Это можно было предвидеть. На обратном пути Важен, заметив, что Вирис сильно раздражается из-за лагерного шума и дичится людей, перед дневными переходами давал сыну сонное зелье и вёз его, спящего, перед собою в седле, укутав в плащ. По вечерам же, когда войско останавливалось на ночлег, Хмурый в своей палатке самолично кормил Вириса и занимался с ним - вновь приучал к позабытым за время звериного житья человеческим навыкам, разговаривал, добиваясь ответа.
Княжич же, обретя человеческий облик, внутри остался волком: хотя он и подпускал к себе отца и даже начал порою говорить с ним, держался Вирис по-прежнему отстранённо и не выказывал никакой приязни.
Когда же Хмурый прибыл в родной замок, в Вирисе, оказавшемся среди каменных стен, вновь взыграла вся его дикость. Он не терпел дверей и запоров; спал лишь на полу; срывал с себя новую пышную одежду, которую ему принесли вместо простого одеяния, с которым он, с горем пополам, свыкся за время похода. Сторонился сводных сестёр; отвергал любую пищу, если её приносил не сам Важен; рычал, скаля зубы, на пытающихся приблизиться к нему слуг; кусал и царапал приставленного к нему дядьку, когда тот подступался к нему с гребнем или пытался все-таки уложить княжича в постель, чтоб тот спал, как и положено обычным людям.

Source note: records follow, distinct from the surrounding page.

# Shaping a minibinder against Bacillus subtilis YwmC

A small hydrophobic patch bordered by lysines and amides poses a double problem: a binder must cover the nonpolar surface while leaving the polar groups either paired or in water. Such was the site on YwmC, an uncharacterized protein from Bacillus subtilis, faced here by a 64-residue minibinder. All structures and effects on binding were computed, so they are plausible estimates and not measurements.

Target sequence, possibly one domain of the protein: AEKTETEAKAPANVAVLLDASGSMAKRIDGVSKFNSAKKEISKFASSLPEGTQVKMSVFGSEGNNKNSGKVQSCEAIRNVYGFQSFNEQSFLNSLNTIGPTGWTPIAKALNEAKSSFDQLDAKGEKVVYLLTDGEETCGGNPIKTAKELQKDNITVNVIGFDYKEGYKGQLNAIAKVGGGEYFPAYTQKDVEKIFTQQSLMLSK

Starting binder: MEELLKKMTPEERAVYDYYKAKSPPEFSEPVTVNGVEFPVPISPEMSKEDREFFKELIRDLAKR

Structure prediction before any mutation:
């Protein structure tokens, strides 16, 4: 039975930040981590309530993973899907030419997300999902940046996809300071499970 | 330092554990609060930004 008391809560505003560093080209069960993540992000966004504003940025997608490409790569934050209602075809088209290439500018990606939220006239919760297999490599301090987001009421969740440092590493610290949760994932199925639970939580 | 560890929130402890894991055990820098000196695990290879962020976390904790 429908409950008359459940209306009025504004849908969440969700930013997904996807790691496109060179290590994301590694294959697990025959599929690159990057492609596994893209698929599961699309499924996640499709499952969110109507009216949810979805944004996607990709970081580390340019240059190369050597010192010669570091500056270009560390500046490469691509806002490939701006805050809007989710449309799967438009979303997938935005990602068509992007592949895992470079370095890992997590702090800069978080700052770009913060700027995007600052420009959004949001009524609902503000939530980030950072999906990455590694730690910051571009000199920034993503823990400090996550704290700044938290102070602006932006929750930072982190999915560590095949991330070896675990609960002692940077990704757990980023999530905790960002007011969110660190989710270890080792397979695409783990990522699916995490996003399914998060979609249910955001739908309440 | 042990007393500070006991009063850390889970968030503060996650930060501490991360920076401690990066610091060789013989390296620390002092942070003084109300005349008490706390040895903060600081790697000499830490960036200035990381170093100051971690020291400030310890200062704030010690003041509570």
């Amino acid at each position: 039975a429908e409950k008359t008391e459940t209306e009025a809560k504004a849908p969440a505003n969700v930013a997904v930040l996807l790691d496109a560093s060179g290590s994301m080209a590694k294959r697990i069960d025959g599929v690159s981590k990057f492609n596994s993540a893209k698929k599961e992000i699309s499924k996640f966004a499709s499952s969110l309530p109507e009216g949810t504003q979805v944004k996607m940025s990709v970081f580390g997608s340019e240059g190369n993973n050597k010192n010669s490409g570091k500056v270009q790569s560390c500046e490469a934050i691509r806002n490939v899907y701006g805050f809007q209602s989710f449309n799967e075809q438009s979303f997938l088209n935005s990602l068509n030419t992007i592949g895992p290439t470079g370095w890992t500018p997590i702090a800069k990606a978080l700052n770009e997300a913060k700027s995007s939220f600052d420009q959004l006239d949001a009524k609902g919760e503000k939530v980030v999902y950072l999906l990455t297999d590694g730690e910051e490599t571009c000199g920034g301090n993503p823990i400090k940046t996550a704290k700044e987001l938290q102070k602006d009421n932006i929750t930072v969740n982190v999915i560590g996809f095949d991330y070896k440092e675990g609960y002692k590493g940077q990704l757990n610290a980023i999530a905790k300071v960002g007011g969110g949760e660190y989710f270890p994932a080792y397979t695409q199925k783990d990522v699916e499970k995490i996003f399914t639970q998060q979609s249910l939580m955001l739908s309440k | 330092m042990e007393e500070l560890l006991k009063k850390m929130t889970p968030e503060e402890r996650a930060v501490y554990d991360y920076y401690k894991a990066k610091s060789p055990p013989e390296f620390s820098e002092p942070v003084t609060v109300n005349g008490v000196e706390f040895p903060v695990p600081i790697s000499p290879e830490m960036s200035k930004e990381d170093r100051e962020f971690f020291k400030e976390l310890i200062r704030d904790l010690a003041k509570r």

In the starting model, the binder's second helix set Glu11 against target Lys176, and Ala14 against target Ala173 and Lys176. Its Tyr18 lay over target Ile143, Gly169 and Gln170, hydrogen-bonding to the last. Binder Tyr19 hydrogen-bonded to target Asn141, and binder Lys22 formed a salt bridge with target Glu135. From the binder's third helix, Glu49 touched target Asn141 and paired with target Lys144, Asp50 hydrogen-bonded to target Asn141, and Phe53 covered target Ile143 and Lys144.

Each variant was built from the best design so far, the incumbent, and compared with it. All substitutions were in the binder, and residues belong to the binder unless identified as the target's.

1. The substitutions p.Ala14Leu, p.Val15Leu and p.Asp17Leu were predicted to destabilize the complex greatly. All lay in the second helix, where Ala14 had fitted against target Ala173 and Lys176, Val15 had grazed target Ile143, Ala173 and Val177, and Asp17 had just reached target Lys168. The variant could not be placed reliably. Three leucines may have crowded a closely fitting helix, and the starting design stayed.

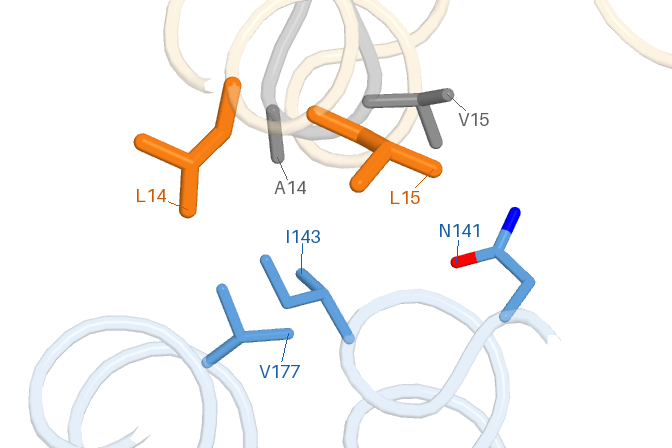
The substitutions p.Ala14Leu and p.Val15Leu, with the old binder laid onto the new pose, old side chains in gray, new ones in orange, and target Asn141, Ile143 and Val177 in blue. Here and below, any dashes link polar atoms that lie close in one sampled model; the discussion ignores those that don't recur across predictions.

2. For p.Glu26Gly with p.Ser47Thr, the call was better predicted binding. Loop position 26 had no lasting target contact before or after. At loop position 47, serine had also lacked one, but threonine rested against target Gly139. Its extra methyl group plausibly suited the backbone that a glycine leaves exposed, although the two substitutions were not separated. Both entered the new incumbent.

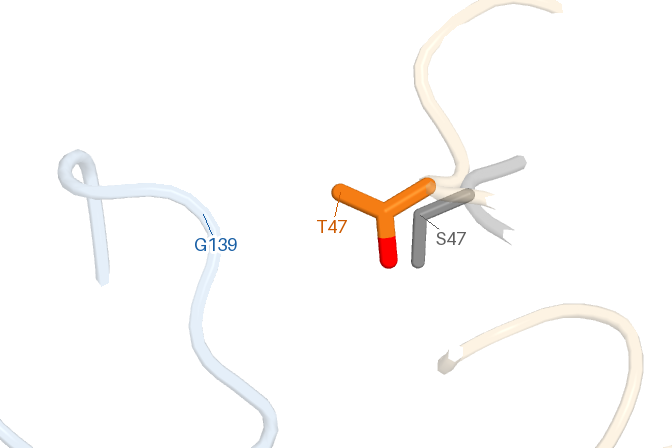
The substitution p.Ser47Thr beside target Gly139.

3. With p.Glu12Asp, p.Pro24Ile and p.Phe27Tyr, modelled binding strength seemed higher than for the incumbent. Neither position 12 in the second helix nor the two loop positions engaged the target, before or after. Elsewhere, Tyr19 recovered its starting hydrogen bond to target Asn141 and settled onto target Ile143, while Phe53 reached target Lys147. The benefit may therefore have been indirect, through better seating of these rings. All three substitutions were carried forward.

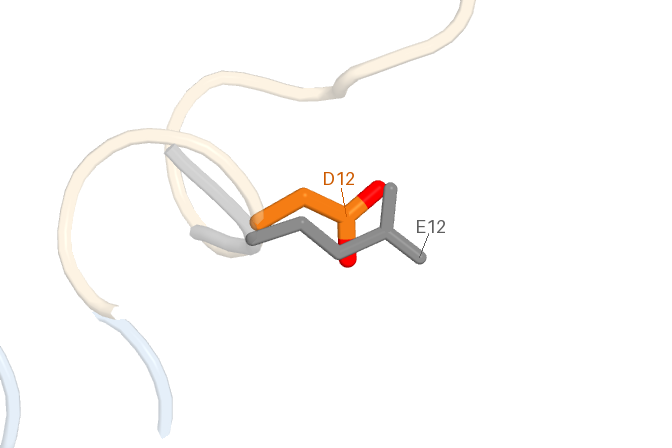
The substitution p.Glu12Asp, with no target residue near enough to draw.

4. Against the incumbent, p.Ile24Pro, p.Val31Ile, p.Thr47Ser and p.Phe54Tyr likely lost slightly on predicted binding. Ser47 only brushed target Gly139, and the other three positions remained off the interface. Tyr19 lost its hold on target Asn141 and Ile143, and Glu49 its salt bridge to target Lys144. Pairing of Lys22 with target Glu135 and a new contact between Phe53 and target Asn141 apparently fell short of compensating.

Слуги в замке боялись княжича, так же, как и Ладуша с дочерьми. Лишь Важен любил своего дикого отпрыска и терпеливо сносил все его буцства. Когда же Хмурый понял, что с каждым днем Вирис лишь еще больше лютует, он вновь применил колдовство, забрав у сына память о его детстве и проведённых в волчьем обличье годах. После этого Вирис притих, и со временем стал вести себя соответственно своему возрасту и положению, но при этом княжич оставался угрюмым и на редкость нелюдимым. Никто и никогда не видел, чтобы Вирис смеялся, а еще выяснилось, что княжич подвержен приступам непонятной, дикой тоски.

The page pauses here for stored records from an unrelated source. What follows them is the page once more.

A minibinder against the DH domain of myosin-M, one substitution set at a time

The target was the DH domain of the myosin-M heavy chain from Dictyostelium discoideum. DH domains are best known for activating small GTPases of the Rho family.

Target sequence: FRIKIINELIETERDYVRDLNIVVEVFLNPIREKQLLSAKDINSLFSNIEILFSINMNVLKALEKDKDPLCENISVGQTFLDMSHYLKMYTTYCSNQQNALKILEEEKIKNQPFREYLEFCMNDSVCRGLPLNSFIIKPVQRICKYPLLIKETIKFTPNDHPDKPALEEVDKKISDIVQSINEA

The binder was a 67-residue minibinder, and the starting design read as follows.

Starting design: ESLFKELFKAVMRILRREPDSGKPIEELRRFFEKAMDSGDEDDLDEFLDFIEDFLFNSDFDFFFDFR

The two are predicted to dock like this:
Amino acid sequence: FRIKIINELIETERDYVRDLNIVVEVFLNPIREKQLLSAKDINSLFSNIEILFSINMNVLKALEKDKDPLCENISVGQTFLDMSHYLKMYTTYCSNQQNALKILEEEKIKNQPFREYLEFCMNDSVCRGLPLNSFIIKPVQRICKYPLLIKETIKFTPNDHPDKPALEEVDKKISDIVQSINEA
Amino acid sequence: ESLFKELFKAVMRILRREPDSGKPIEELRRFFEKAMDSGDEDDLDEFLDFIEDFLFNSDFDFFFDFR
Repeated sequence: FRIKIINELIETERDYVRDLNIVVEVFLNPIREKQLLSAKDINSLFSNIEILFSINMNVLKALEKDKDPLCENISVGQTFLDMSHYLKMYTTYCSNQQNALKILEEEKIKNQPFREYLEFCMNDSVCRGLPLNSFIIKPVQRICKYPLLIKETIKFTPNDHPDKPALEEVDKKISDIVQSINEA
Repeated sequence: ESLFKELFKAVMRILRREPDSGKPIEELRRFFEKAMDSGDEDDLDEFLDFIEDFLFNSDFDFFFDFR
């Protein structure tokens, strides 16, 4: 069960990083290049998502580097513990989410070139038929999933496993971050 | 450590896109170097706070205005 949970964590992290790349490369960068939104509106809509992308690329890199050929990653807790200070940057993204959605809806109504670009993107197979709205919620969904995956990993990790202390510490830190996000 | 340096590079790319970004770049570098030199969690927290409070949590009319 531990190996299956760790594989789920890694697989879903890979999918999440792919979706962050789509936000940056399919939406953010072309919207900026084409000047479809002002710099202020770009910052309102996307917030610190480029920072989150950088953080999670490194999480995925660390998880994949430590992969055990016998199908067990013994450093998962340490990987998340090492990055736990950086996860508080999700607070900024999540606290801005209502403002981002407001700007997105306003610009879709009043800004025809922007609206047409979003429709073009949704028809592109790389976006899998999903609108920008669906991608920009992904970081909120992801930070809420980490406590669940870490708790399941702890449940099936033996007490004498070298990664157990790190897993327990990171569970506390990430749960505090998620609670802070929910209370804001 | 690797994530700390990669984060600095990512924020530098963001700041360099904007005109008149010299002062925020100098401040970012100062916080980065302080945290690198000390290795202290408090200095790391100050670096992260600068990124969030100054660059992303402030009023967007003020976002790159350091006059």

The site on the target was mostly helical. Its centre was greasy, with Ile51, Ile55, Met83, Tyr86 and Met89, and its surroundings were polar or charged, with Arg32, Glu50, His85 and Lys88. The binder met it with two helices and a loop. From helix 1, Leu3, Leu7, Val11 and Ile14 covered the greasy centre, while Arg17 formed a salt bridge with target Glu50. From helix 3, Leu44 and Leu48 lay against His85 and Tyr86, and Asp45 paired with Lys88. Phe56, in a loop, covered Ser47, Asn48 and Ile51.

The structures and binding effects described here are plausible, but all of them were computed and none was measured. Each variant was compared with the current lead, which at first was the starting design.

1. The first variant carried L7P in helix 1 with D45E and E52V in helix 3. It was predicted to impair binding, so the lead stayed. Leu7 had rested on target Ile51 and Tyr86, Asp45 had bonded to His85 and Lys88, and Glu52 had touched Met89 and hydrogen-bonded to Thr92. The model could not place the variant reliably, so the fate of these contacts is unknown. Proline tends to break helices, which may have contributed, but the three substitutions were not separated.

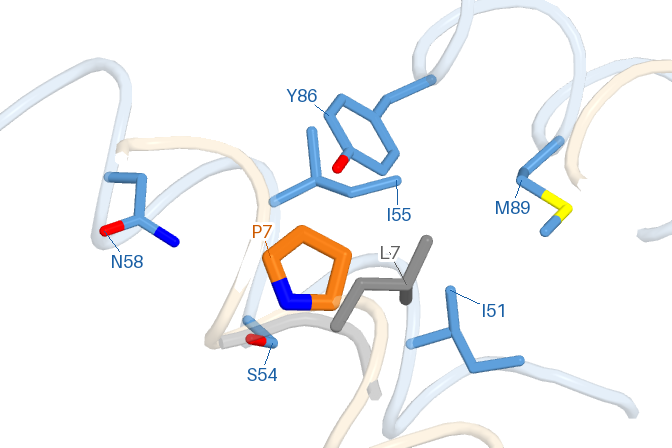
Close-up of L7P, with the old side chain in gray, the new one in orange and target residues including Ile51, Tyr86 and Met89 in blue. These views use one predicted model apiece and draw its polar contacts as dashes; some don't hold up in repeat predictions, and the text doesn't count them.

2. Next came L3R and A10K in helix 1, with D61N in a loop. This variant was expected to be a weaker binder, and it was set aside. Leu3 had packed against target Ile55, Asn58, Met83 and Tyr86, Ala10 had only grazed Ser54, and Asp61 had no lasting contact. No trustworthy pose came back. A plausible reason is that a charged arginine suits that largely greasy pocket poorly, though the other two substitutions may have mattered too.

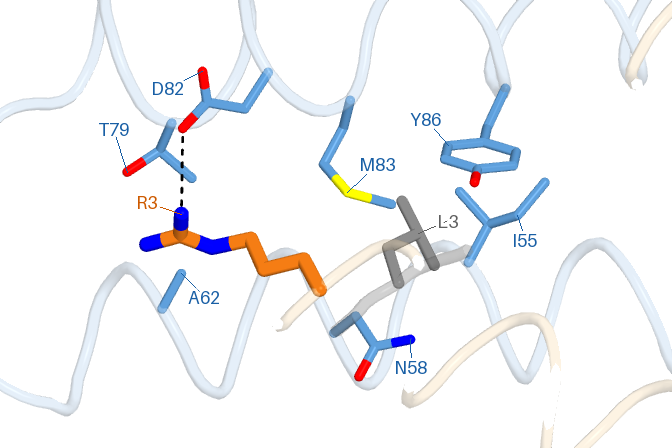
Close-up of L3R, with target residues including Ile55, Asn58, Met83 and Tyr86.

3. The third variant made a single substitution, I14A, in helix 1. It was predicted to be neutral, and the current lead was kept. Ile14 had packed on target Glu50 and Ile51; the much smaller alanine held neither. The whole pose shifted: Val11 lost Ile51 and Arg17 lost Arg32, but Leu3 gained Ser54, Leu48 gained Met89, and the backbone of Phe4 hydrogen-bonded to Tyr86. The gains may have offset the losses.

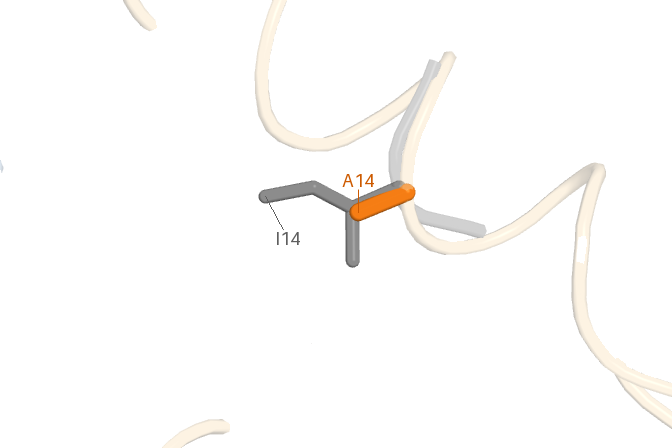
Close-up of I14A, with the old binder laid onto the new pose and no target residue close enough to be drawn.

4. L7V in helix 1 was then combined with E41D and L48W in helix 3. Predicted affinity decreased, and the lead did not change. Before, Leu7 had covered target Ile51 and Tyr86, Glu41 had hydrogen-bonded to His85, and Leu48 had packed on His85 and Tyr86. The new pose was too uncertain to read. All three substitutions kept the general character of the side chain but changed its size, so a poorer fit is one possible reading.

В такие дни Вирис чах буквально на глазах: бледный, точно мертвец, с тенями у глаз, он ничего не ел и не вставал с постели - час за часом он проводил, укутавшись в одеяло, и не замечал ни слуг, ни своего дядьки. Важен пытался унять эти приступы терпением и лаской - в такие, злые для Вириса, дни он, забросив все дела, оставался подле сына и готов был выполнить любую его просьбу, сколь бы причудливой она ни была.
Как-то раз Вирис, которому уже исполнилось пятнадцать, попросил Важена, чтобы тот отпустил его в Белжен, сказав, что среди тамошних лесов он быстрее справится со своею тоскою, и Хмурый тут же отпустил его, хотя время охот ещё не подошло. На следующий день Вирис выехал из замка с малою свитой, а в Белжен впереди всех был отправлен гонец с повелением к тамошнему управляющему подготовить охотничий дом к встрече дорого гостя.
Старому Любошу было не впервой встречать гостей, так что к приезду Вириса всё в доме было выскоблено и отмыто, по углам комнат висели пучки ароматных трав, а из погреба уже достали лучшее вино. Постель же в предназначенных для княжича покоях Любош, желая устроить Вириса как можно лучше, застелил шкурой белого волка, которую несколько лет назад ему продал Русмар. Любош не знал, что это та самая шкура, которую Вирис, будучи околдован, носил несколько лет и которую Русмар так и не решился уничтожить из-за ее редкой красоты, а продал куда подальше, надеясь, что она больше никогда не попадется на глаза Важену.
Когда Вирис прибыл в Белжен, то, оставив свиту обедать и веселиться, сам, едва ступив на порог дома, тут же ушёл в лес. Среди лугов и рощ ему всегда дышалось легче, чем в замке, но в этот раз прогулка не помогла Вирису - на сердце ему точно камень навалился, и он вернулся в охотничий дом опечаленный ещё более, чем прежде. Незаметно миновав всё ещё пирующих за столом людей, Вирис поднялся в предназначенные ему покои и застыл у дверей, не сводя глаз с постели. К тому времени уже стемнело, и взошедшая полная луна ярко освещала комнату и растеленный на кровати белый мех. При виде шкуры к горлу Вириса подкатил комок, а виски точно сжало железным обручем. Не чувствуя ног, он медленно подошел к кровати и огладил густую шерсть.